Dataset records

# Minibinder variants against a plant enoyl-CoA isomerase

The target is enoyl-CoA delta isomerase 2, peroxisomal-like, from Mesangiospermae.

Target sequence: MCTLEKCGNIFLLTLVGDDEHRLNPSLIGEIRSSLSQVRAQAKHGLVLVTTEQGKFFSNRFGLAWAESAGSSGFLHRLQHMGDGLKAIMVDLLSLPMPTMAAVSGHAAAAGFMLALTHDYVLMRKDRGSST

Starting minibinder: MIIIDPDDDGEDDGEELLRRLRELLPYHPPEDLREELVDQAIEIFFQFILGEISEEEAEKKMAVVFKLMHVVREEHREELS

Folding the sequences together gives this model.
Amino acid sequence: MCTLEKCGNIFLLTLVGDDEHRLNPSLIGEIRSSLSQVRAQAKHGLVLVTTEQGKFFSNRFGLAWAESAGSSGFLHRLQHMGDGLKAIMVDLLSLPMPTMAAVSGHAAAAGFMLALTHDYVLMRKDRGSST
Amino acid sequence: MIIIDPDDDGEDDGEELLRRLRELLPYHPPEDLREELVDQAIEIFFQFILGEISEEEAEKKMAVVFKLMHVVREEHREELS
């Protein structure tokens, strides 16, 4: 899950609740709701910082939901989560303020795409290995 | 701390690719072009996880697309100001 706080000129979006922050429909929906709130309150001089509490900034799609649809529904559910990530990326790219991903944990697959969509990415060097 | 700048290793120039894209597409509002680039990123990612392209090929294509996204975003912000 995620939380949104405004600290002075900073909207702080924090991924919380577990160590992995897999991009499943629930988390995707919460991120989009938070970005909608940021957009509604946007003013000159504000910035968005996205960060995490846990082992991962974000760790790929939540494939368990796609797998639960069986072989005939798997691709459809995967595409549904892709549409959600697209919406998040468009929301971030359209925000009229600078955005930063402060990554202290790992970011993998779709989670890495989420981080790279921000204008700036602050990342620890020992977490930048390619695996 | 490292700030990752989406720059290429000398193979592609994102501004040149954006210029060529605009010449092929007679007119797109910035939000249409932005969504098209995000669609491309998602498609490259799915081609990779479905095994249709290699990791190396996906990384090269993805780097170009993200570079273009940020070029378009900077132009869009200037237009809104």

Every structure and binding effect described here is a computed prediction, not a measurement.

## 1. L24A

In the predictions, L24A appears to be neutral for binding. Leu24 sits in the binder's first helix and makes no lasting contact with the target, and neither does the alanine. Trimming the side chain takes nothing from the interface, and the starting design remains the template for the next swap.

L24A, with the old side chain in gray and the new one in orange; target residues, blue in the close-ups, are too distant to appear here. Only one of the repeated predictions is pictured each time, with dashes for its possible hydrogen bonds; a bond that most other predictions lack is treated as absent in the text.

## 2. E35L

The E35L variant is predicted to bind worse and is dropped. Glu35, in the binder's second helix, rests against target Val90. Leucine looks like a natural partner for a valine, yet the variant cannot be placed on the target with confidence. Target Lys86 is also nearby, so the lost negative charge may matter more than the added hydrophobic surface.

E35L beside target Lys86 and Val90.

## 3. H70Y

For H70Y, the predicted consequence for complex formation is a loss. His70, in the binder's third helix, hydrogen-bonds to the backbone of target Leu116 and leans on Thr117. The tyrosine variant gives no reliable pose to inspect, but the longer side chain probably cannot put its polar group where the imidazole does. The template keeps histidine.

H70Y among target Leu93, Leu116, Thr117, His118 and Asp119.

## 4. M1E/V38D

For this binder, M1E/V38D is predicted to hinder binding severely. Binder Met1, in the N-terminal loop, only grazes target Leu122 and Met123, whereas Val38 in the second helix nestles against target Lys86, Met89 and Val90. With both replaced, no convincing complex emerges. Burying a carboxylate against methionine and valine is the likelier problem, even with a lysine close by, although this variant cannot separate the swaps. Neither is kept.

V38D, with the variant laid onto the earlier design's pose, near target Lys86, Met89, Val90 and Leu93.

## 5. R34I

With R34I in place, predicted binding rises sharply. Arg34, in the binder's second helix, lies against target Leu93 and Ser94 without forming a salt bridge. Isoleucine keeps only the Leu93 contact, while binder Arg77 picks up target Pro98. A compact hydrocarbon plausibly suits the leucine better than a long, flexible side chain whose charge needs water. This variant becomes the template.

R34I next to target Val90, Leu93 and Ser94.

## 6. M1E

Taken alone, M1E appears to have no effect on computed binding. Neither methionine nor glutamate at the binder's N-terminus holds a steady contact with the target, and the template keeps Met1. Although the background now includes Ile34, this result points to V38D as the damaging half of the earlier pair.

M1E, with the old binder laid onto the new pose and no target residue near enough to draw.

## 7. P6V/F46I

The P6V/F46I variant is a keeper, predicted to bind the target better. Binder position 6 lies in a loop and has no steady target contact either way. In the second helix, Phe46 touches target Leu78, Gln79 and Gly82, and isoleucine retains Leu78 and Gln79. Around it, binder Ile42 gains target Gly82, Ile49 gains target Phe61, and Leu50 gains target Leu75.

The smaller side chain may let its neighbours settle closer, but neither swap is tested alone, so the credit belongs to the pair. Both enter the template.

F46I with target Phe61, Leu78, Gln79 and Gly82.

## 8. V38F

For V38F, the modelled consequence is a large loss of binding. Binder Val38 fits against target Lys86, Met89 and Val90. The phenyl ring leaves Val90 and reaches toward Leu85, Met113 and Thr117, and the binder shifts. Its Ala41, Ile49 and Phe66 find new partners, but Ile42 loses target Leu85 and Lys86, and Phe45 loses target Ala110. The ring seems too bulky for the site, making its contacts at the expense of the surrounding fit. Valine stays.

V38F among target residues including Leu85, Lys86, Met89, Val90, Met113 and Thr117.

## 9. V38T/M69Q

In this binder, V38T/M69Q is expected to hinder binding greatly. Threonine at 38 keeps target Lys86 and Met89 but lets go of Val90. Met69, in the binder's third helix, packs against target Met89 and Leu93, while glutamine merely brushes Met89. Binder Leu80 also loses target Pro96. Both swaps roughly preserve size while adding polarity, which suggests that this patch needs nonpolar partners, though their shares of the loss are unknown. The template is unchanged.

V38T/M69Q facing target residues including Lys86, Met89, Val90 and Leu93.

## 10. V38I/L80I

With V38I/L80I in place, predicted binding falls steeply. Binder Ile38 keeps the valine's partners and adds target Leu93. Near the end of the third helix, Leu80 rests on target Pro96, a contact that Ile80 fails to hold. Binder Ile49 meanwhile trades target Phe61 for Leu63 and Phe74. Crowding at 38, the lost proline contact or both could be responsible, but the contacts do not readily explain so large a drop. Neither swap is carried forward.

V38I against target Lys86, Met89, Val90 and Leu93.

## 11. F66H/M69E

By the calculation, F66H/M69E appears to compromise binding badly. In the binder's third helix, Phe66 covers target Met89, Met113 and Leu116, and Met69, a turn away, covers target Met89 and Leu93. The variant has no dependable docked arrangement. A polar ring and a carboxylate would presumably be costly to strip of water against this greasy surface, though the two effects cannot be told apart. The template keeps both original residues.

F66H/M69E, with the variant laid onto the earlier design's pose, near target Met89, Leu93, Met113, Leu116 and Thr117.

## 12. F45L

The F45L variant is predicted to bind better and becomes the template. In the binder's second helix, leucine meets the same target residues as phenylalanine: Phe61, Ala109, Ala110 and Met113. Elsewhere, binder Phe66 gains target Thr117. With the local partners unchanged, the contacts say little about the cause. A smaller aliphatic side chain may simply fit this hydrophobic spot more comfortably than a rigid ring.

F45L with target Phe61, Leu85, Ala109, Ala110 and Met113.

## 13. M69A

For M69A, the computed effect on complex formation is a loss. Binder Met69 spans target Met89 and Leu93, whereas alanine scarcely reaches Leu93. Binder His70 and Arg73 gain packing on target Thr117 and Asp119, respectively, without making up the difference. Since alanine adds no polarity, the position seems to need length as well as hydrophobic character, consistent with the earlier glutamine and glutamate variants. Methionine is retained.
--
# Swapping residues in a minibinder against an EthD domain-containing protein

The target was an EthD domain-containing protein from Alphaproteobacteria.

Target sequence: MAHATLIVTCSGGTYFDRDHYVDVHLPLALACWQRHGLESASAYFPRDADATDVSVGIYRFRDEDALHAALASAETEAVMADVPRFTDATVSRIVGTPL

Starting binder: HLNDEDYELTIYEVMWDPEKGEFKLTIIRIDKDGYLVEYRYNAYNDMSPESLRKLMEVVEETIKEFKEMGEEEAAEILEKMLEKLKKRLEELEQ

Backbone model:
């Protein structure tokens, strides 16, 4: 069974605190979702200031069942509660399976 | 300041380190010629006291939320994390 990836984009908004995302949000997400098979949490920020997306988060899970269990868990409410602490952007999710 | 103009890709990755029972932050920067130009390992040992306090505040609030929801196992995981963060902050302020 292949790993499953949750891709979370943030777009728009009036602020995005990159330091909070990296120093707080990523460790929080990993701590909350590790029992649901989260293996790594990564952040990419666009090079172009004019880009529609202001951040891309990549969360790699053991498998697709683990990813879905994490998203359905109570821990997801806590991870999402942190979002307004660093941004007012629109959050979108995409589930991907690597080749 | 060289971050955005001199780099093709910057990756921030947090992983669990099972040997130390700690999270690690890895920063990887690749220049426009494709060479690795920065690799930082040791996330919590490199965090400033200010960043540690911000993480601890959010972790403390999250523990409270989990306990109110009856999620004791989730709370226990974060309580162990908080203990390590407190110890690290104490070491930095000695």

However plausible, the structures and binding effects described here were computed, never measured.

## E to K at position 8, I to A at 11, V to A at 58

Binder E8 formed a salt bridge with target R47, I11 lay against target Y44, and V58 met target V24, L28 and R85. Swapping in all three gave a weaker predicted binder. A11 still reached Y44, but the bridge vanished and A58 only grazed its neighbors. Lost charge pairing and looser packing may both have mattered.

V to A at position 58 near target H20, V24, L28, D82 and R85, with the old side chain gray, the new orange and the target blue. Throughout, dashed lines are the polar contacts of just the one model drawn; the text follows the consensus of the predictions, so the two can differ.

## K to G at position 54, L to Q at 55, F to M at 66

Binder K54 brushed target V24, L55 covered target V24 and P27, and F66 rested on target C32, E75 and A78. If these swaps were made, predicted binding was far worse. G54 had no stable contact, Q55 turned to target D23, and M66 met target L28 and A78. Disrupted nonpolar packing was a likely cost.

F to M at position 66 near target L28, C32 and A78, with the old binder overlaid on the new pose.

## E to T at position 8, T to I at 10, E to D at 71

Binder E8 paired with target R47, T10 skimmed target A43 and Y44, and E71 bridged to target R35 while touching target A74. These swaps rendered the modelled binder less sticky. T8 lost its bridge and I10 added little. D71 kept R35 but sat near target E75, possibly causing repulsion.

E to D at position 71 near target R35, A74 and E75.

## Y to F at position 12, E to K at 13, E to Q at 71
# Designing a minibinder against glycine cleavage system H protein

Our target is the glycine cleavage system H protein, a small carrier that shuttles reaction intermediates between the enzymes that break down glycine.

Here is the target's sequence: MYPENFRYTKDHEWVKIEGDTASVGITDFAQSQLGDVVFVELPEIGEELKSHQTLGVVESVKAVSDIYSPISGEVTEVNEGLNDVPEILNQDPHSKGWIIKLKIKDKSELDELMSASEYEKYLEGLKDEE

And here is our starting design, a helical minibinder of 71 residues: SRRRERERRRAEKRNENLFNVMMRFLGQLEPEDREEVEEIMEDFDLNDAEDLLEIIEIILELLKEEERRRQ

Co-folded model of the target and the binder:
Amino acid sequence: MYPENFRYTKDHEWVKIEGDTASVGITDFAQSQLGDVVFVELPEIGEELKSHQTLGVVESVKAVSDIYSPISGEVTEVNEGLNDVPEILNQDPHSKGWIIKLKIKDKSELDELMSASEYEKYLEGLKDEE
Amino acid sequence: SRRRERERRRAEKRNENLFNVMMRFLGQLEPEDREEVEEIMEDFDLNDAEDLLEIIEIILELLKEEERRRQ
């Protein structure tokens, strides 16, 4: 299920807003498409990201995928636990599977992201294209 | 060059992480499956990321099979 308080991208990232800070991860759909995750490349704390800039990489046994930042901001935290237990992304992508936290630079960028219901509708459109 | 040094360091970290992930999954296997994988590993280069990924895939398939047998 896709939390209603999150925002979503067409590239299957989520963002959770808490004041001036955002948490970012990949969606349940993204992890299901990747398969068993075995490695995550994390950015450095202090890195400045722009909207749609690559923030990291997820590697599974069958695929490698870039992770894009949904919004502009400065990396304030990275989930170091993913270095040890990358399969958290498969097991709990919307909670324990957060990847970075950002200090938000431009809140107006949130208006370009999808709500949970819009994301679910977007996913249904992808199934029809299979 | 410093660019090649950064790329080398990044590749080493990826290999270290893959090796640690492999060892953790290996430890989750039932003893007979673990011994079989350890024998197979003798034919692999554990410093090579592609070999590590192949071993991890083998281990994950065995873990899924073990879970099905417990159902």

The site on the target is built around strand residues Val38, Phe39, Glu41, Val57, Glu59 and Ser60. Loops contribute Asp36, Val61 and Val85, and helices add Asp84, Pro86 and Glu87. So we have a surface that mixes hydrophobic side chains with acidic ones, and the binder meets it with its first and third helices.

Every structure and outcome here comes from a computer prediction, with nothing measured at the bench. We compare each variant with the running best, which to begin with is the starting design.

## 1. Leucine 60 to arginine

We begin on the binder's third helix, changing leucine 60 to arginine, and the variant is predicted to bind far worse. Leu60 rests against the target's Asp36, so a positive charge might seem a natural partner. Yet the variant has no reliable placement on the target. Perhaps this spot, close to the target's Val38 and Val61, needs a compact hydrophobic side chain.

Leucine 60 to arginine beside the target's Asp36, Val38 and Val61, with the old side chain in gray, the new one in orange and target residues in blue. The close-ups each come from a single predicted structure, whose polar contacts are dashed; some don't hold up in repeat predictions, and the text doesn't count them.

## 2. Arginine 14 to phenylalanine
...
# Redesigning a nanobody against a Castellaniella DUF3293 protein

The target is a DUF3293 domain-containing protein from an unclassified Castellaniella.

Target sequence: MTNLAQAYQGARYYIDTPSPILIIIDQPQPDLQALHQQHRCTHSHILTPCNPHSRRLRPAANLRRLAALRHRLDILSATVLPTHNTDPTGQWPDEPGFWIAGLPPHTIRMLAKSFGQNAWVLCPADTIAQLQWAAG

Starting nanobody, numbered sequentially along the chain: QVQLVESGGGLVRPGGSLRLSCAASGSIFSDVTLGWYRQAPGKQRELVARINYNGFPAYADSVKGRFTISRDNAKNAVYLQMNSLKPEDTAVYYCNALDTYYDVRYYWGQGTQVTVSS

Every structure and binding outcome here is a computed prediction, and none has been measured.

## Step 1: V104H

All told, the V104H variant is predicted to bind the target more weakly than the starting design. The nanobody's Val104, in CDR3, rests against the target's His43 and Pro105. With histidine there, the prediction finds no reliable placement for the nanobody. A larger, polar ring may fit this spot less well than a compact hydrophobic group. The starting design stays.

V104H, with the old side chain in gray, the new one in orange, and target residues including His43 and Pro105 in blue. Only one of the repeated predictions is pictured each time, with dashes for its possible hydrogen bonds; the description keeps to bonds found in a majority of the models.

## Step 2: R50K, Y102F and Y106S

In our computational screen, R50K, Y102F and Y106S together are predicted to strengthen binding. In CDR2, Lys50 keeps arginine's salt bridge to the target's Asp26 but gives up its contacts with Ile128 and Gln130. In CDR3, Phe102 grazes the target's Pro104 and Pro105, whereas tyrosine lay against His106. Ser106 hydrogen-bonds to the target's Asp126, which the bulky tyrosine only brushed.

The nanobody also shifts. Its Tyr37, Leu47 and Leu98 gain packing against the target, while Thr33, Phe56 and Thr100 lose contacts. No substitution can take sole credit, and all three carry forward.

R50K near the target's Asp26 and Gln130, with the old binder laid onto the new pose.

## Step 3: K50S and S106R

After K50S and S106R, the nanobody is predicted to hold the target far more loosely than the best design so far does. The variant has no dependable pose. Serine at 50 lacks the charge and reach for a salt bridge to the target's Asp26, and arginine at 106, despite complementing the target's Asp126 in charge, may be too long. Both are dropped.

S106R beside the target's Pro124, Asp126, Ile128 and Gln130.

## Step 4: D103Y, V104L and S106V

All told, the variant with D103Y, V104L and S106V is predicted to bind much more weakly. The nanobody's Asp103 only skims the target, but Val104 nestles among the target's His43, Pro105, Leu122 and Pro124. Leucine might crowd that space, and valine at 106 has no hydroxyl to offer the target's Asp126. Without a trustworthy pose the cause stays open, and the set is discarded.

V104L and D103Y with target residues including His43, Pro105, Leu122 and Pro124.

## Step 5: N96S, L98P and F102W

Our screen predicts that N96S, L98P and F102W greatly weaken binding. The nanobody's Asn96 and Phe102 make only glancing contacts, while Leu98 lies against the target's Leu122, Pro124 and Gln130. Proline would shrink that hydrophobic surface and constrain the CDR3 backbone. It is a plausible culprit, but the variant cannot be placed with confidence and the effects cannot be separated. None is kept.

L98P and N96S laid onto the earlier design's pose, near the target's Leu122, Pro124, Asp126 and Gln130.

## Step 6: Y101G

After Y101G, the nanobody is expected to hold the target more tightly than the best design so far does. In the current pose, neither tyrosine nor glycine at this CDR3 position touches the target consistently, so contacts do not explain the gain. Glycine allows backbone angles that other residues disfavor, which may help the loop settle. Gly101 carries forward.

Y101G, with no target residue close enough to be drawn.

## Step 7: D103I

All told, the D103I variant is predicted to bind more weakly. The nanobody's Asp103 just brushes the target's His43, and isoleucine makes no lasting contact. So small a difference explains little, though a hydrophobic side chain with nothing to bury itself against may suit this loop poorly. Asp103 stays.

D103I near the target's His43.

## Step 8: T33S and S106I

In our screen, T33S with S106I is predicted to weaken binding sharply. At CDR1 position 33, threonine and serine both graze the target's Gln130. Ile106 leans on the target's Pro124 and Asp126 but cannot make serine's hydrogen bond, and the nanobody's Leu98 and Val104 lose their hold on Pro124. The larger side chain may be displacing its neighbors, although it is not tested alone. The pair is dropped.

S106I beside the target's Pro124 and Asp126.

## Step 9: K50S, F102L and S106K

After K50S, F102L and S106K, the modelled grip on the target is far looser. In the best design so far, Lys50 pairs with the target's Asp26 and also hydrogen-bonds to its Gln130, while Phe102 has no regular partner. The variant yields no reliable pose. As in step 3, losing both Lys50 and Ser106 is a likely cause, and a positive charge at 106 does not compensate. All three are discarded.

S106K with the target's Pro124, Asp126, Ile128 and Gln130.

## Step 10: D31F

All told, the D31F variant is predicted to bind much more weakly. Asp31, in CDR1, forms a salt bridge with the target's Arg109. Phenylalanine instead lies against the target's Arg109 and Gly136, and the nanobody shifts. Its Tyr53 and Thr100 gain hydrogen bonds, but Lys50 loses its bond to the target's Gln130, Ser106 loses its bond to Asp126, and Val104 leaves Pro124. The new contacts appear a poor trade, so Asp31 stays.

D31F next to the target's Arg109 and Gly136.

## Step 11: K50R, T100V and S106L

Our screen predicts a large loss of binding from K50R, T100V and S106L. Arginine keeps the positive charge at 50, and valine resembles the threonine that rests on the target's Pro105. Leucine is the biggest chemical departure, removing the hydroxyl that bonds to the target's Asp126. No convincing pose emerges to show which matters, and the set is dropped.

§ TASK REQUIREMENTS
Leave out every line above except those from the line with "For H70Y, the" up to and including the line with "For this binder, M1E/V38D", and copy those exactly.

§ REPLY
For H70Y, the predicted consequence for complex formation is a loss. His70, in the binder's third helix, hydrogen-bonds to the backbone of target Leu116 and leans on Thr117. The tyrosine variant gives no reliable pose to inspect, but the longer side chain probably cannot put its polar group where the imidazole does. The template keeps histidine.

H70Y among target Leu93, Leu116, Thr117, His118 and Asp119.

## 4. M1E/V38D

For this binder, M1E/V38D is predicted to hinder binding severely. Binder Met1, in the N-terminal loop, only grazes target Leu122 and Met123, whereas Val38 in the second helix nestles against target Lys86, Met89 and Val90. With both replaced, no convincing complex emerges. Burying a carboxylate against methionine and valine is the likelier problem, even with a lysine close by, although this variant cannot separate the swaps. Neither is kept.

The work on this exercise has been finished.